Głodni Wiedzy

Informacje o Polsce. Wybierz tematy, o których chcesz dowiedzieć się więcej

Pentagon bada źródło śmieci kosmicznych, które zagrażały Międzynarodowej Stacji Kosmicznej

Amerykańscy eksperci ds. kosmosu uważają, że za wydarzeniem stał przeprowadzony przez Rosję test rakiet antysatelitarnych.

Co wydarzyło się w kosmos w poniedziałek? Zdarzenie, którego przyczyny wciąż nie są znane, doprowadziło do powstania chmury gruzu. Niestabilna i groźna masa zmusiła astronautów do opuszczenia Międzynarodowej Stacji Kosmicznej, by zginąć na swoich statkach, przygotowując się do ewakuacji w razie niebezpieczeństwa. „Dowództwo Kosmiczne USA zdaje sobie sprawę z wydarzenia, które spowodowało powstanie szczątków w kosmosie. Aktywnie pracujemy nad scharakteryzowaniem pola szczątków”Rzecznik armii powiedział również, że armia jest w kontakcie z Departamentem Stanu i NASA w tej sprawie.
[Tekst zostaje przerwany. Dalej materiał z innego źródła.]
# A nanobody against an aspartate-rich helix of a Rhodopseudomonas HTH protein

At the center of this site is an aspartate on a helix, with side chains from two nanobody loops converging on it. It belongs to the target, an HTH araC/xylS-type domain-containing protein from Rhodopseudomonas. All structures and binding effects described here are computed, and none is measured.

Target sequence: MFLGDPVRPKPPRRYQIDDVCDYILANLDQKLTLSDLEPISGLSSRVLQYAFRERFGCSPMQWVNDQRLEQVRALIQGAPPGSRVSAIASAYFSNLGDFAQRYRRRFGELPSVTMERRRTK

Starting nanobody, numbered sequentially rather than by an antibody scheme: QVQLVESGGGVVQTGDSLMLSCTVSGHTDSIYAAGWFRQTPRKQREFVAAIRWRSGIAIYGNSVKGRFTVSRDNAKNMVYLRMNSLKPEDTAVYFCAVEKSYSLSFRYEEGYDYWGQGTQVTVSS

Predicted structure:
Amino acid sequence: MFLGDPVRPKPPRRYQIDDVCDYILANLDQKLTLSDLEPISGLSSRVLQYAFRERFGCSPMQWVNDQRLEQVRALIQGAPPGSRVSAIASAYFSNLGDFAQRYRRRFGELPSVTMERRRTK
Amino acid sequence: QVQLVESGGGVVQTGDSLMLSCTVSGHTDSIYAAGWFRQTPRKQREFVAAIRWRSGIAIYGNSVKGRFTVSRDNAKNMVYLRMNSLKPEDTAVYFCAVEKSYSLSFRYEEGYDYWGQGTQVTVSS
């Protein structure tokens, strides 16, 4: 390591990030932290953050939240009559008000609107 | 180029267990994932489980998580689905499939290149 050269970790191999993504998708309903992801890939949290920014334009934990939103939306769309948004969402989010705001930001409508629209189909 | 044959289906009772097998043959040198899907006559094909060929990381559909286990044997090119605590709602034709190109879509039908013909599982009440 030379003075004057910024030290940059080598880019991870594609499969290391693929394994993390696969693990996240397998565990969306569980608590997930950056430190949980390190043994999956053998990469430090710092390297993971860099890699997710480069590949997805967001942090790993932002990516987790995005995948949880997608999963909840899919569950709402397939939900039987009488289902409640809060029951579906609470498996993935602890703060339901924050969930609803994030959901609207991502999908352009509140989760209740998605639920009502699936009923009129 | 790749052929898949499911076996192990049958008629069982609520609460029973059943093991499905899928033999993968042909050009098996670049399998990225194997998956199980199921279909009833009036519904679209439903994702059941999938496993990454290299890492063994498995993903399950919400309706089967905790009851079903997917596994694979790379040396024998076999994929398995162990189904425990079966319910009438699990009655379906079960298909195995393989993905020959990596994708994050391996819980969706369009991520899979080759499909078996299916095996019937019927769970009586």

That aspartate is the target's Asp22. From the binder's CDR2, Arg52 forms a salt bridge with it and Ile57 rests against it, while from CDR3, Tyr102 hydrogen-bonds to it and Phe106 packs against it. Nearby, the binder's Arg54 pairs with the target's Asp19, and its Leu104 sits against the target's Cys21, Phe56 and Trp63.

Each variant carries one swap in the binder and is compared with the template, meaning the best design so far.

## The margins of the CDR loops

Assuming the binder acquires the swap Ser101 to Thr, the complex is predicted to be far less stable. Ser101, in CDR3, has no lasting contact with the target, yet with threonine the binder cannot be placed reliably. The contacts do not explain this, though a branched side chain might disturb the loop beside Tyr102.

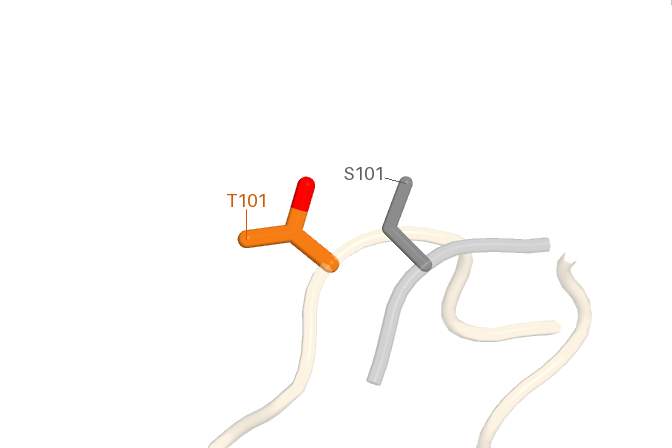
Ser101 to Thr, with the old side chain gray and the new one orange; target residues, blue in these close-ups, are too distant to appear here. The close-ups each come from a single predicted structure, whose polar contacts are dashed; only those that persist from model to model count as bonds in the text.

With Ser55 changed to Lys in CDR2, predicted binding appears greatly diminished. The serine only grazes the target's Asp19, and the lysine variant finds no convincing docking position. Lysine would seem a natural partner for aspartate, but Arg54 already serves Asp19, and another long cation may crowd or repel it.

Niektórzy amerykańscy specjaliści od kosmosu podejrzewają, że źródłem tych szczątków jest test rakiety antysatelitarnej przeprowadzony przez Rosję, na razie informacje nie są potwierdzone. Takie działanie, będące pokazem siły Moskwy, przeprowadziły w przeszłości tylko cztery państwa, w tym Rosja. Jest szeroko krytykowana, zwłaszcza za dużą ilość generowanych odłamków, które następnie zamieniają się w niebezpieczne pociski.
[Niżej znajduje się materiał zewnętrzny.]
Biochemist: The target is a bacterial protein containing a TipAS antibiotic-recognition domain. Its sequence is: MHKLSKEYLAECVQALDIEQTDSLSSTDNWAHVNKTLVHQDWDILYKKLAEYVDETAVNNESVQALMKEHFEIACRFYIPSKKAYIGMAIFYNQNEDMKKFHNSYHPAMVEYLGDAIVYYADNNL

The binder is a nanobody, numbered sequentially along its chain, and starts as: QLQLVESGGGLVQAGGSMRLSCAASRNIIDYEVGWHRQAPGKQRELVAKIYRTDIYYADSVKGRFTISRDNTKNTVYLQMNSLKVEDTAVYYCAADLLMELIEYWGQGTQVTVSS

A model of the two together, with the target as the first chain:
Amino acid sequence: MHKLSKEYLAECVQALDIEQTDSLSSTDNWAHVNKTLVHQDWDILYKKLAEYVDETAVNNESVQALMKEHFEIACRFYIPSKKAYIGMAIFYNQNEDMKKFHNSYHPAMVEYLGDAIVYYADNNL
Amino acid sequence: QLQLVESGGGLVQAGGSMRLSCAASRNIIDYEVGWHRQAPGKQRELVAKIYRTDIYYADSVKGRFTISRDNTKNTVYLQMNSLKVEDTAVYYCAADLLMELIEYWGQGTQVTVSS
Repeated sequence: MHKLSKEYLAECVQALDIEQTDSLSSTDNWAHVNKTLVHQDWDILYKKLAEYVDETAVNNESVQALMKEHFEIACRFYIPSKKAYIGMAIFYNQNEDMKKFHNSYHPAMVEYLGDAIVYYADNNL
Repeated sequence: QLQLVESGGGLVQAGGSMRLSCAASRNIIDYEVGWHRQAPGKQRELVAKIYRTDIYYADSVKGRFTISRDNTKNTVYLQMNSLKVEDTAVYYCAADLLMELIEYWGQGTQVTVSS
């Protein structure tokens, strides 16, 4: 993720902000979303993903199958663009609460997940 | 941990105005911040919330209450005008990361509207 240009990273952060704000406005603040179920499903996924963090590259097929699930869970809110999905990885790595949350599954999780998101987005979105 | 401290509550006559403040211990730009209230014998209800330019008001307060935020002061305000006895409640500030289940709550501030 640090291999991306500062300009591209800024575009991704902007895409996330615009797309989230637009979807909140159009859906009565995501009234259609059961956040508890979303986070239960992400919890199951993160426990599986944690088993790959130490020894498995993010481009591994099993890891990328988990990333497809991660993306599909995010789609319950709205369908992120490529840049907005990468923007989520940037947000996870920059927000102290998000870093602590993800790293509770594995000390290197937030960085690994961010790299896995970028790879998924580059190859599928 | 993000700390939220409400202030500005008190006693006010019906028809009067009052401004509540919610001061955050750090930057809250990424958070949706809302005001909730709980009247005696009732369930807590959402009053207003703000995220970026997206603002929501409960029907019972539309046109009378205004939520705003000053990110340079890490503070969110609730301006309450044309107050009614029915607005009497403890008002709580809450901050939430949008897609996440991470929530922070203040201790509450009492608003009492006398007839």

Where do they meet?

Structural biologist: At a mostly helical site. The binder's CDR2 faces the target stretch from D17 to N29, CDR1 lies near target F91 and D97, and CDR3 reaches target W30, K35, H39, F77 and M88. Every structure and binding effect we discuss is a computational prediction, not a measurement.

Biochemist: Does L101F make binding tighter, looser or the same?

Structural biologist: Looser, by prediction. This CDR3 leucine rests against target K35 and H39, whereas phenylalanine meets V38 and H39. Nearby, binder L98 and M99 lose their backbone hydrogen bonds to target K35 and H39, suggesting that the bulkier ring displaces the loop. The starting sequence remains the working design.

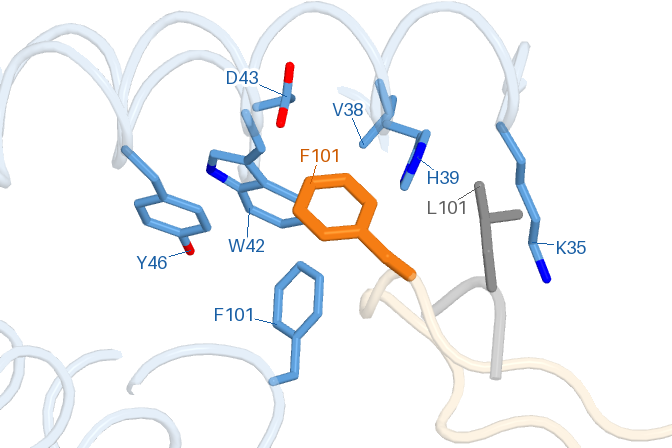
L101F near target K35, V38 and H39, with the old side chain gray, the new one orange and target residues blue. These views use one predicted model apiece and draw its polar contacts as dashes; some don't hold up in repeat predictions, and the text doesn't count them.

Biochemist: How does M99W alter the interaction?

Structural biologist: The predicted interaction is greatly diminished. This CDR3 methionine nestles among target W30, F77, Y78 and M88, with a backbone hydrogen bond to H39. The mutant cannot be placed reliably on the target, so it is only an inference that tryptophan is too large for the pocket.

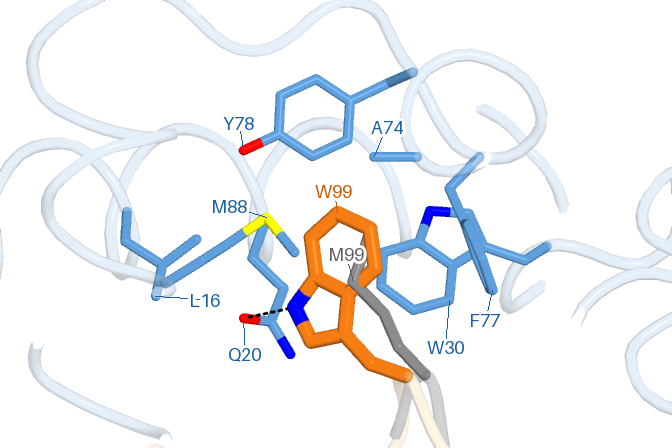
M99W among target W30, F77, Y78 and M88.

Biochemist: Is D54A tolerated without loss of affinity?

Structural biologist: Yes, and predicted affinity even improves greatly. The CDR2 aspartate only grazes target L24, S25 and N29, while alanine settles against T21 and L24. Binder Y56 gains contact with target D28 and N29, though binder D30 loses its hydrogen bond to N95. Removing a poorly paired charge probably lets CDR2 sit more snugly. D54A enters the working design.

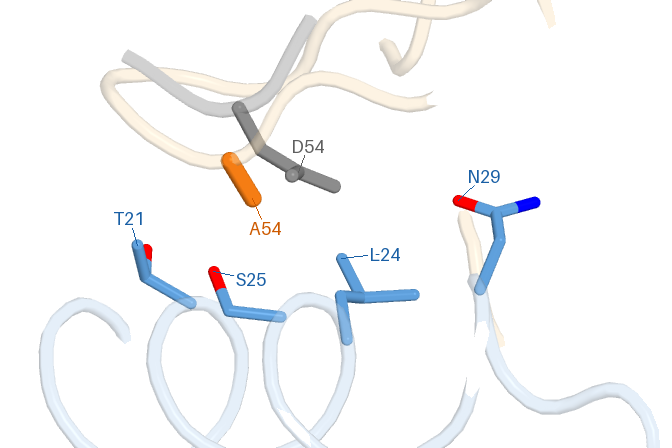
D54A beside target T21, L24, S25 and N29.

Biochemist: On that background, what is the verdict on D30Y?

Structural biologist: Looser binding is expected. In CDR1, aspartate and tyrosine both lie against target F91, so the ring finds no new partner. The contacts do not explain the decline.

A rosyjska agencja kosmiczna Roscosmos ogłosiła wcześniej, że astronauci na Międzynarodowej Stacji Kosmicznej są bezpieczni, nie wspominając o możliwości przeprowadzenia testu rakietowego. „Orbita obiektu, który dziś zmuszał załogę do podróży do statku kosmicznego według standardowych procedur, oddaliła się od orbity Międzynarodowej Stacji Kosmicznej”Roskosmos napisał na Twitterze. „Stacja jest teraz zielona”.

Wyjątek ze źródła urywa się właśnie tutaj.